Posted: Monday, January 10, 2011 8:01 pm
By: Argus Hamilton

BEVERLY HILLS — God bless America, and how’s everybody?
Bill Clinton was honored by People for the Ethical Treatment of Animals Friday because of his new vegan diet. We know the pattern too well. First Bill vows to follow his vegan diet faithfully and then he gets caught having a Big Mac under the desk in his office.
Brett Favre was sued for sex harassment by masseuses Monday after he was fined for sex-texting a Playboy model. His future is certain. Twenty years ago Americans stopped electing presidents for their experience and began electing them for their entertainment value.
Playboy hosted a press conference Friday introducing the January centerfold Larissa Riquelme of Paraguay. For the first time the magazine is showing the centerfold model in three-dimensional photographs. Sure, it’s all fun and games until somebody loses an eye.
China’s government posted all marriage licenses online Thursday to try to halt their epidemic of bigamy, mistresses and adultery. The truth is finally coming out. Never trust any country that has one billion people and tells you that ping pong is their favorite sport.
The U.S. Constitution was read aloud in Congress by House Members Thursday. They edited out the parts allotting congressional apportionment to slave states. Slavery ended when Abraham Lincoln signed the proclamation granting Home Depot its first parking lot.

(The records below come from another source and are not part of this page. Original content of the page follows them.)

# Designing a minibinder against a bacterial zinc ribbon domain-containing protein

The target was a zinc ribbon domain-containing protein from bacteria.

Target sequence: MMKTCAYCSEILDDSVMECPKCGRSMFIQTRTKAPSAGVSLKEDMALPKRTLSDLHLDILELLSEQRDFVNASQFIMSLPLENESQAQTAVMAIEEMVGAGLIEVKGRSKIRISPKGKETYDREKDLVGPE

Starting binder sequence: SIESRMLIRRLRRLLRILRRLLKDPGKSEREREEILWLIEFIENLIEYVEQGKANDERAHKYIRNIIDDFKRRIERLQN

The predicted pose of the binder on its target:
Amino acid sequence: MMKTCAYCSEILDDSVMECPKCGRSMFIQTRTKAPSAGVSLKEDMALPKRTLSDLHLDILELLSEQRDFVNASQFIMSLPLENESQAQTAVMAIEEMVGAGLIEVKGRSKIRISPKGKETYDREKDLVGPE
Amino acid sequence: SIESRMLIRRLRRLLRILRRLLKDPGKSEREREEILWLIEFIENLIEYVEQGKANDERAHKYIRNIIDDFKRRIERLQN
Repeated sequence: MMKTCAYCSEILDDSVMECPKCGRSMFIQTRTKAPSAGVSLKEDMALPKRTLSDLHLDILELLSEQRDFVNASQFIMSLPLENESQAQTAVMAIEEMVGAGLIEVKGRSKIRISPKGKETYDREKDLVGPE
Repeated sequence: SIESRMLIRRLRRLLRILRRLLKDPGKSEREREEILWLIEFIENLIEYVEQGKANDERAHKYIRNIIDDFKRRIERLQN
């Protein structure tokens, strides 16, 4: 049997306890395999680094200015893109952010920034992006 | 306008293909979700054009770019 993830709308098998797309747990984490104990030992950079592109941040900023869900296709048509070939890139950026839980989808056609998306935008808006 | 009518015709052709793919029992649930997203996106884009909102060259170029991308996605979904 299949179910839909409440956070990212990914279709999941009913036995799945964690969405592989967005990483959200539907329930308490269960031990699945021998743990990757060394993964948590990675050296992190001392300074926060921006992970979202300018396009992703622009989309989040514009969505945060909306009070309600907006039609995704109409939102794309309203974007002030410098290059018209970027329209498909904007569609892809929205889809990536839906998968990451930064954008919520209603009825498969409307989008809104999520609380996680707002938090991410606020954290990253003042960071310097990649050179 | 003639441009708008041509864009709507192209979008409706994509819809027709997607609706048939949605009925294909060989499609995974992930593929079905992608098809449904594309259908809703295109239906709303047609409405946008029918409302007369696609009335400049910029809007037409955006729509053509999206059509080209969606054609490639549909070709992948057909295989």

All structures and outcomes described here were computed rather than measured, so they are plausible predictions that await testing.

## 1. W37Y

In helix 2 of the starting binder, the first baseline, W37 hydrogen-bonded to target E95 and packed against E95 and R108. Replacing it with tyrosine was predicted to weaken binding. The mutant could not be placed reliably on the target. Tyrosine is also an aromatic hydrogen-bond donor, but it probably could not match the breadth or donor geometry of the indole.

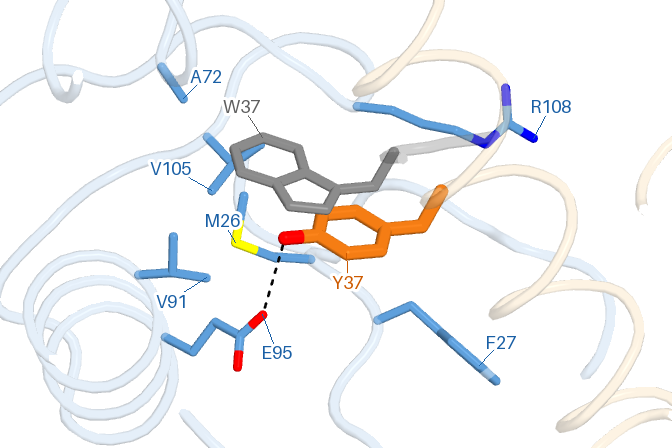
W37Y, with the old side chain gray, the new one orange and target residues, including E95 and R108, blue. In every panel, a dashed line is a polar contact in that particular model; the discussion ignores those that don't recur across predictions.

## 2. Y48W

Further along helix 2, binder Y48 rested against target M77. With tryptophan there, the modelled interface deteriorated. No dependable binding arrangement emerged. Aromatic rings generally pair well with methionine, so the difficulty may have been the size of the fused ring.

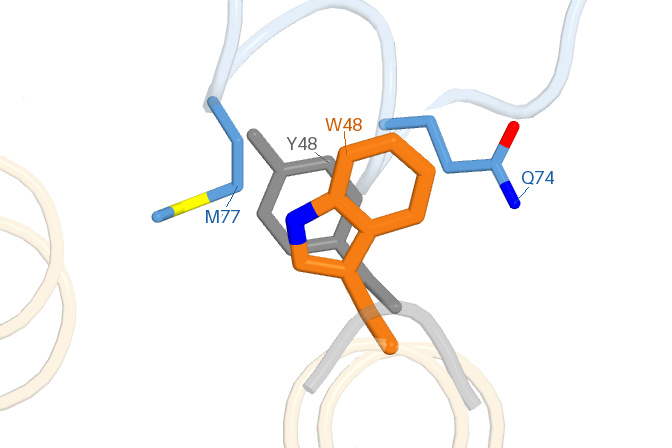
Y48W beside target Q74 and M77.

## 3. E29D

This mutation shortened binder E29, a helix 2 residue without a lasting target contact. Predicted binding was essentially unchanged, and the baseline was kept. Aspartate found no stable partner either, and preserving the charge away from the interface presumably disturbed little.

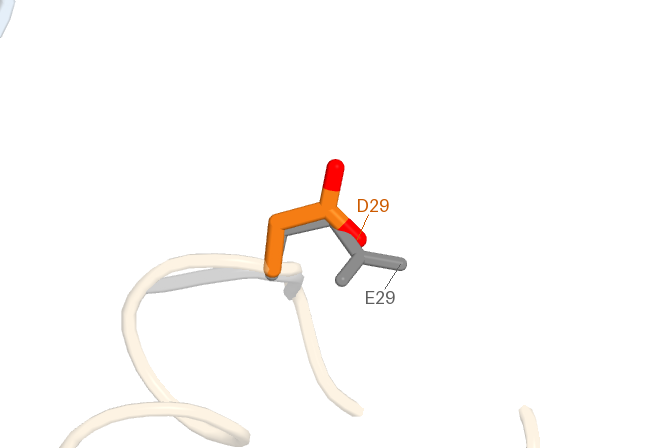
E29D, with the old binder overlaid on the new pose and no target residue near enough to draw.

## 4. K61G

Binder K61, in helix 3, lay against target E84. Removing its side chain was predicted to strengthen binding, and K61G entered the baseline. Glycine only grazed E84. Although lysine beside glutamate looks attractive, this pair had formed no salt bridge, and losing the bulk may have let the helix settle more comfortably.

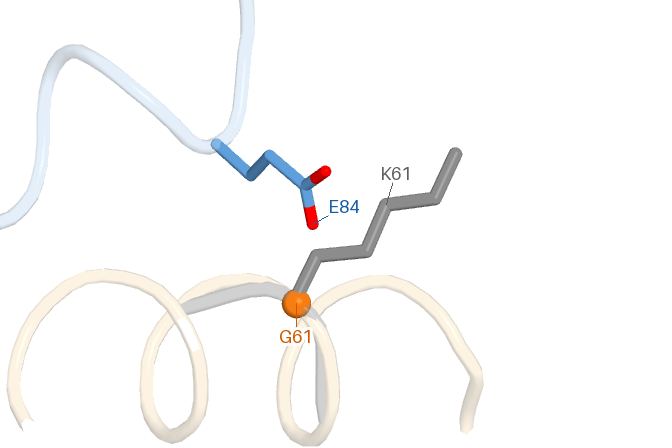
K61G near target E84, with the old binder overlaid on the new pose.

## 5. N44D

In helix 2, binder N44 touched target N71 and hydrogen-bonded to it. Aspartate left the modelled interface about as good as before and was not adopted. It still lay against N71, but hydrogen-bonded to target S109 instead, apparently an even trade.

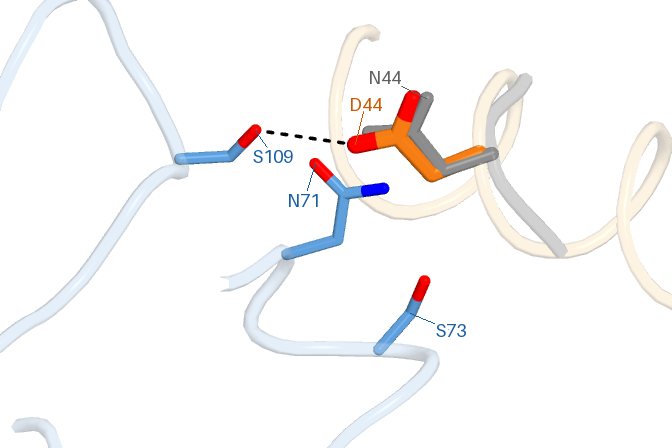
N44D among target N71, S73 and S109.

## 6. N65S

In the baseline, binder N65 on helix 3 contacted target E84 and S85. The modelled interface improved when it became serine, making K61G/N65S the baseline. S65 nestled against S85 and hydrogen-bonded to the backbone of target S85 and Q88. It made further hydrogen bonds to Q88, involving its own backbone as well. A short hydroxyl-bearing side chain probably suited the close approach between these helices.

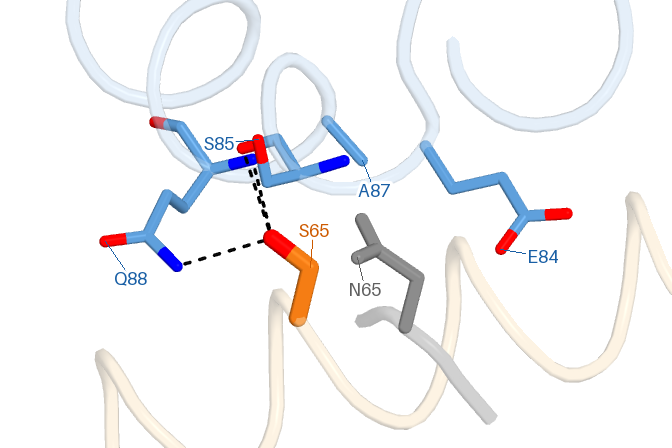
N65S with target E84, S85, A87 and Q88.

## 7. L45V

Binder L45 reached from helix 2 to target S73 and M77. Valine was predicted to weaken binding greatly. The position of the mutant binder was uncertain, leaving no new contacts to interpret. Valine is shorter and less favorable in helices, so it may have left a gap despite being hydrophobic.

House Republicans were careful Thursday to allow the U.S. Constitution to be read by Members of both political parties. What a day. It was obvious the world is upside down when Ben Quayle walked into the chamber and took a seat in the advanced reading circle.
Southwest Airlines revealed expansion plans Monday, saying the airline could soon be making international flights. It sparked curiosity from frequent fliers. For nearly a century travelers have wondered what it would be like to take a bus across the Atlantic.

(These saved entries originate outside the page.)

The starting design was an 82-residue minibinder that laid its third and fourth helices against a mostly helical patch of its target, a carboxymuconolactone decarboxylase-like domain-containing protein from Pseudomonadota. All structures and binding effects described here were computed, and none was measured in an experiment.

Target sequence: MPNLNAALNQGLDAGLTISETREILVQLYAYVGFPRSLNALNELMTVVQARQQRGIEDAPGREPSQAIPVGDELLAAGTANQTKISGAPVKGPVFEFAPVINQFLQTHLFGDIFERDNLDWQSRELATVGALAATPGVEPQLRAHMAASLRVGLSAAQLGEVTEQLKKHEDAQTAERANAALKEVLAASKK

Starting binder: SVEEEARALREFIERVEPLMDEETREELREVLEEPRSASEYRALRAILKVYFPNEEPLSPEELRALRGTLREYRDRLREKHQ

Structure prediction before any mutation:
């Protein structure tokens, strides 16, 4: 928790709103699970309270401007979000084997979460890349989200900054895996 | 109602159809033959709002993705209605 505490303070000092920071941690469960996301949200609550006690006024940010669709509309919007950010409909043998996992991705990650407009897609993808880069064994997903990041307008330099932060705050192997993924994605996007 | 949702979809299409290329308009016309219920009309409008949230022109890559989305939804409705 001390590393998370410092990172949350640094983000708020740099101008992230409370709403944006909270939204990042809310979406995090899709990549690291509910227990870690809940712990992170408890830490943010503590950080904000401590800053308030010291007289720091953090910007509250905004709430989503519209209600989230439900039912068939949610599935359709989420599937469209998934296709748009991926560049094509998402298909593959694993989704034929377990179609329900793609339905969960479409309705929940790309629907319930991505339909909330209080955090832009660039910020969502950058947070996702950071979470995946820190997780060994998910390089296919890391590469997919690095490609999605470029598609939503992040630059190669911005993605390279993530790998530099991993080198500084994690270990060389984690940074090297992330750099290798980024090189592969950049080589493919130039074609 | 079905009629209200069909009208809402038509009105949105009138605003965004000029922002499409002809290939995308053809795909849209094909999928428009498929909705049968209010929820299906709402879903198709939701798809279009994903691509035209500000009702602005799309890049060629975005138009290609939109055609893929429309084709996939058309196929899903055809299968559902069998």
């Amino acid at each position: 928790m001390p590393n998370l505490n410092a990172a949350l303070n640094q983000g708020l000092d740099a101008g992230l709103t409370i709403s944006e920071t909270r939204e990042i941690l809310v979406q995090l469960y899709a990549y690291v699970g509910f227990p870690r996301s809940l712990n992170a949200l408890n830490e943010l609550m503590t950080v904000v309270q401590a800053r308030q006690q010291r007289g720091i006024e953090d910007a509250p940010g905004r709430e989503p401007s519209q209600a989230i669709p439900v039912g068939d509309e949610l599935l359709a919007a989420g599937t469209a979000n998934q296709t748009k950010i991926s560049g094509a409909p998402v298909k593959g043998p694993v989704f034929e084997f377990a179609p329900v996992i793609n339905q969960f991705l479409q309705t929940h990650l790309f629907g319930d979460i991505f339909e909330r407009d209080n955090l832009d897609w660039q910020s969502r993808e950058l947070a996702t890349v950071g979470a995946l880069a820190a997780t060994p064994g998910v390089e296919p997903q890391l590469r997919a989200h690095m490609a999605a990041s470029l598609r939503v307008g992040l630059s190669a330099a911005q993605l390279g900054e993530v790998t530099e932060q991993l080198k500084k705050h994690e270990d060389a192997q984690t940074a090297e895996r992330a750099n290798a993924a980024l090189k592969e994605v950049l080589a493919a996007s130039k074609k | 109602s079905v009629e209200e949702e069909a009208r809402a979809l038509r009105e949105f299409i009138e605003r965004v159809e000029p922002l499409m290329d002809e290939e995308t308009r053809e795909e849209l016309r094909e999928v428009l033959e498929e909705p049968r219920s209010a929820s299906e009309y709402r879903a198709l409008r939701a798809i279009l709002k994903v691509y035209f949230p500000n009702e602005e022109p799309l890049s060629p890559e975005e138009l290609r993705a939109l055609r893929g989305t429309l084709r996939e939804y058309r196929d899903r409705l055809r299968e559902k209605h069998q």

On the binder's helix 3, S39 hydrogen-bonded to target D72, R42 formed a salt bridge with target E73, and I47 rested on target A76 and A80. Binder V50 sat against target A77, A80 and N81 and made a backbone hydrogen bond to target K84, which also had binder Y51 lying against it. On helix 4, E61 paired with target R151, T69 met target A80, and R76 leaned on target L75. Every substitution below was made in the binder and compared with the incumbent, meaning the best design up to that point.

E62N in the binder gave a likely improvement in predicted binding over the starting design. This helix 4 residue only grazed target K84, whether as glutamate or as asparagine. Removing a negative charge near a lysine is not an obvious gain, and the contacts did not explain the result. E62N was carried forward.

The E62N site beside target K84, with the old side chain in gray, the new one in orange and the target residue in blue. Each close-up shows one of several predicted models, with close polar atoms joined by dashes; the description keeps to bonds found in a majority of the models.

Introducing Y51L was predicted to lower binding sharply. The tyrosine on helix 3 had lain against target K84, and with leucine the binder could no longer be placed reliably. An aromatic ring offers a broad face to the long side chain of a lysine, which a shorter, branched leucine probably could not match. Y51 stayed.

A United Airlines pilot knocked over his coffee on his instrument panel Wednesday causing the plane to transmit a hijacking signal beam. Other pilots can’t believe coffee set off the warning. Nothing ever happens when they spill whiskey on the instrument panel.
U.S. and British construction firms broke ground on the huge new Spy Center in Utah Friday. It’s in a Republican state with no minority population and it’s being built for U.S. and British intelligence. If President Obama ever finds out, he’s going to be furious.
President Obama angered liberals Friday by appointing JP Morgan’s William Daley as his chief of staff. He’s the architect of NAFTA, which infuriated unions. Last month Obama met with Native American chiefs who gave him his Indian name, Dances with Wall Street.
Bill O’Reilly will interview President Obama before Fox’s Super Bowl telecast. This past month he’s let the rich keep their tax cuts, named a Wall Streeter his chief of staff and now he’s going to boost Fox News. Obama plans to argue why ObamaCare just won’t work.
The New York Mercantile Exchange saw oil prices continue rising Thursday, which could derail the recovery. Still, it’s great news for oil states. Sunday schools in Texas and Oklahoma teach that on the eighth day, God created the internal combustion engine.
Oprah Winfrey launched her own cable network Monday and named it after herself, starring herself. Is there enough attention in the world for this woman? Yesterday Oprah walked onstage and gave each studio audience member a Nobel Peace Prize for Attendance.